Kenvue’s Tylenol lawsuits return, raising new brand reputation risks

The news: A federal appeals court revived more than 500 lawsuits against Tylenol maker Kenvue over acetaminophen’s alleged link to autism and ADHD, reversing a December 2024 dismissal. The panel ruled that a lower court judge improperly excluded 2024 expert testimony from three doctors, including Harvard T.H. Chan School of Public Health dean Andrea Baccarelli, whose report concluded that available evidence supported a causal association between prenatal acetaminophen exposure and neurodevelopmental disorders in children.

Why it matters: The ruling lands in the middle of a controversy that began last September, when President Trump and HHS Secretary Robert F. Kennedy Jr. warned pregnant women against taking Tylenol due to concerns over autism, despite most health experts saying their claims lacked supporting evidence. Doctors still consider acetaminophen the preferred option for pain and fever during pregnancy since alternatives like ibuprofen carry known birth-defect risks.

This week’s ruling is not about whether acetaminophen causes autism or ADHD, only that the excluded testimony reflected legitimate scientific disagreement. The decision sends the cases back to court, adding to Kenvue's legal burden as it also contends with the federal government and other regulators questioning Tylenol's safety and alleging deceptive marketing. Kenvue said it will continue defending the drug's safety profile.

The revived lawsuits also name major retailers, including CVS, Walgreens, Walmart, and Kroger, as defendants, alleging they sold private-label acetaminophen products without adequately warning that prenatal exposure could increase the risk of autism and ADHD in children.
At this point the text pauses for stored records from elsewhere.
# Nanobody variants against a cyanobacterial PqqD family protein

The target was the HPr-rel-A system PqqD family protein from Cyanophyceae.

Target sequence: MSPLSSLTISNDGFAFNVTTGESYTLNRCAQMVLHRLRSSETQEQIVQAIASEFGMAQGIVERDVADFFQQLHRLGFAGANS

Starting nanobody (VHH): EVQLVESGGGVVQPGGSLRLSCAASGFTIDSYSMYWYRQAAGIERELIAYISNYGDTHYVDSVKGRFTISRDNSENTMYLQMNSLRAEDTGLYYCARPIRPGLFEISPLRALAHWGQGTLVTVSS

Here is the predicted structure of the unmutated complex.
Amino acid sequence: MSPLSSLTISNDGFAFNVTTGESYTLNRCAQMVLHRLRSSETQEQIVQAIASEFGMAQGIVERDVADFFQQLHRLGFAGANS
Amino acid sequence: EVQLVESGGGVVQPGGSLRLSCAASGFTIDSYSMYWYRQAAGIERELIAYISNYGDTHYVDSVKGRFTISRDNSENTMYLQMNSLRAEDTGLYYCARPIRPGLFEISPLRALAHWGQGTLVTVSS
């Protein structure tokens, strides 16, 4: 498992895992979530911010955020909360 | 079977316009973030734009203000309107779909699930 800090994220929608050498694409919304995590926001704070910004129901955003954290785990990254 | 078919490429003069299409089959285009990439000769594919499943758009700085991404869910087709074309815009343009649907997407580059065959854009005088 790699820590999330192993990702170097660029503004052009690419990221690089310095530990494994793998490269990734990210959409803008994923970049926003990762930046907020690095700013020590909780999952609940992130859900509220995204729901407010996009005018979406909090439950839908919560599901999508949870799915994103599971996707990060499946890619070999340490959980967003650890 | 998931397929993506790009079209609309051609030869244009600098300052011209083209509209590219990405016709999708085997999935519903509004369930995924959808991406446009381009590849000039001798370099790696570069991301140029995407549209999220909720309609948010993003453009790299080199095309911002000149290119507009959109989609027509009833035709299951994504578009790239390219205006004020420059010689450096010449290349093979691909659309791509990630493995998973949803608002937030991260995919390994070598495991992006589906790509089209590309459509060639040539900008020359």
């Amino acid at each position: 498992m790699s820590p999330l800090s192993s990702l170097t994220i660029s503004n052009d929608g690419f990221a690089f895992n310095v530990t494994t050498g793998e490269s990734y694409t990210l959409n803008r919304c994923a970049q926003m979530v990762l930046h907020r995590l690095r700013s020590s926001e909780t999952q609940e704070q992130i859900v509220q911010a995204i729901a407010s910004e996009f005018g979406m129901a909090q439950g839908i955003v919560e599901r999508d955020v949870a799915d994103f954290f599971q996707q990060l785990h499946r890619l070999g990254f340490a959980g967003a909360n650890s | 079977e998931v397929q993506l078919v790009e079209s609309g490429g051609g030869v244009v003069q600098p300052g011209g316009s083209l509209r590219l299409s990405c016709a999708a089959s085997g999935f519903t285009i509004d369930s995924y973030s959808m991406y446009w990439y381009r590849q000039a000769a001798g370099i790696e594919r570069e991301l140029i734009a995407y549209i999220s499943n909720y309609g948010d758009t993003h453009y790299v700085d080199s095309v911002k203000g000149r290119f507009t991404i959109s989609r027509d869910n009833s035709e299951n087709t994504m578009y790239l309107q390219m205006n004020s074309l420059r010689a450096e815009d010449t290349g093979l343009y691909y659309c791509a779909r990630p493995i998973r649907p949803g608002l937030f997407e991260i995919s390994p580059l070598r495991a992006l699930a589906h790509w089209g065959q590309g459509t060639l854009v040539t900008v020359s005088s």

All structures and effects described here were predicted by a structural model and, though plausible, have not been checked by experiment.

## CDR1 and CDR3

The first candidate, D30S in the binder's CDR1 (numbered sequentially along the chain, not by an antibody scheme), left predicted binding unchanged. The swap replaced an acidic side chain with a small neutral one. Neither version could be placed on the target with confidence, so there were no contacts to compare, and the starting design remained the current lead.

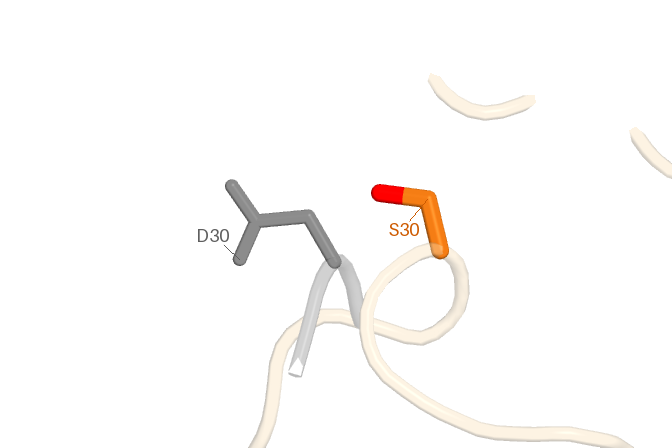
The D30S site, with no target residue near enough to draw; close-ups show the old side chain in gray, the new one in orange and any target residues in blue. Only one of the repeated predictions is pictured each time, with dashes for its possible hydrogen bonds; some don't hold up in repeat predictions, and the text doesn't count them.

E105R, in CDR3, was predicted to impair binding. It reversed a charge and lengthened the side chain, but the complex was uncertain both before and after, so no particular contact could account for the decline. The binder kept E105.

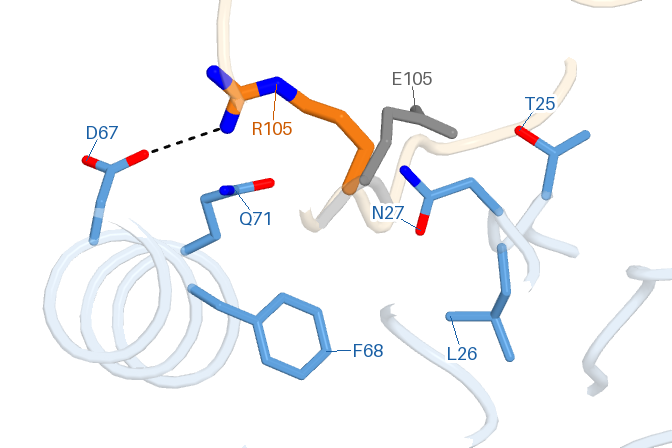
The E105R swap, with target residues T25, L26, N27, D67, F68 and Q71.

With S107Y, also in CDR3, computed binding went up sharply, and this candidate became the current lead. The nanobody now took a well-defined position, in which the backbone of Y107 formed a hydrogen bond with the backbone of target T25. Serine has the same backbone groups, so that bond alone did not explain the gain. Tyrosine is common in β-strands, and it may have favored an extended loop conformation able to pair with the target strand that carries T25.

These companies may face greater pressure to review product labels and strengthen warnings.

Implications for consumer health brands and retailers: The ruling extends a legal and reputational fight Kenvue can no longer treat as resolved.

For now, consumers still trust the Tylenol brand more than any other medicine brand in the US, per Morning Consult. But renewed high-profile lawsuits could erode some of that confidence, especially among pregnant women. After the Trump administration's September press conference on Tylenol, only 32% of parents in a KFF survey said claims linking prenatal Tylenol use to autism were "definitely false," suggesting lingering uncertainty that these lawsuits could bring back into public view.

Both consumer health brands and retailers should prioritize physician- and pharmacist-first messaging, steer patients to medical society guidance on acetaminophen's safety, and monitor search and social sentiment to quickly address emerging confusion and preserve consumer confidence.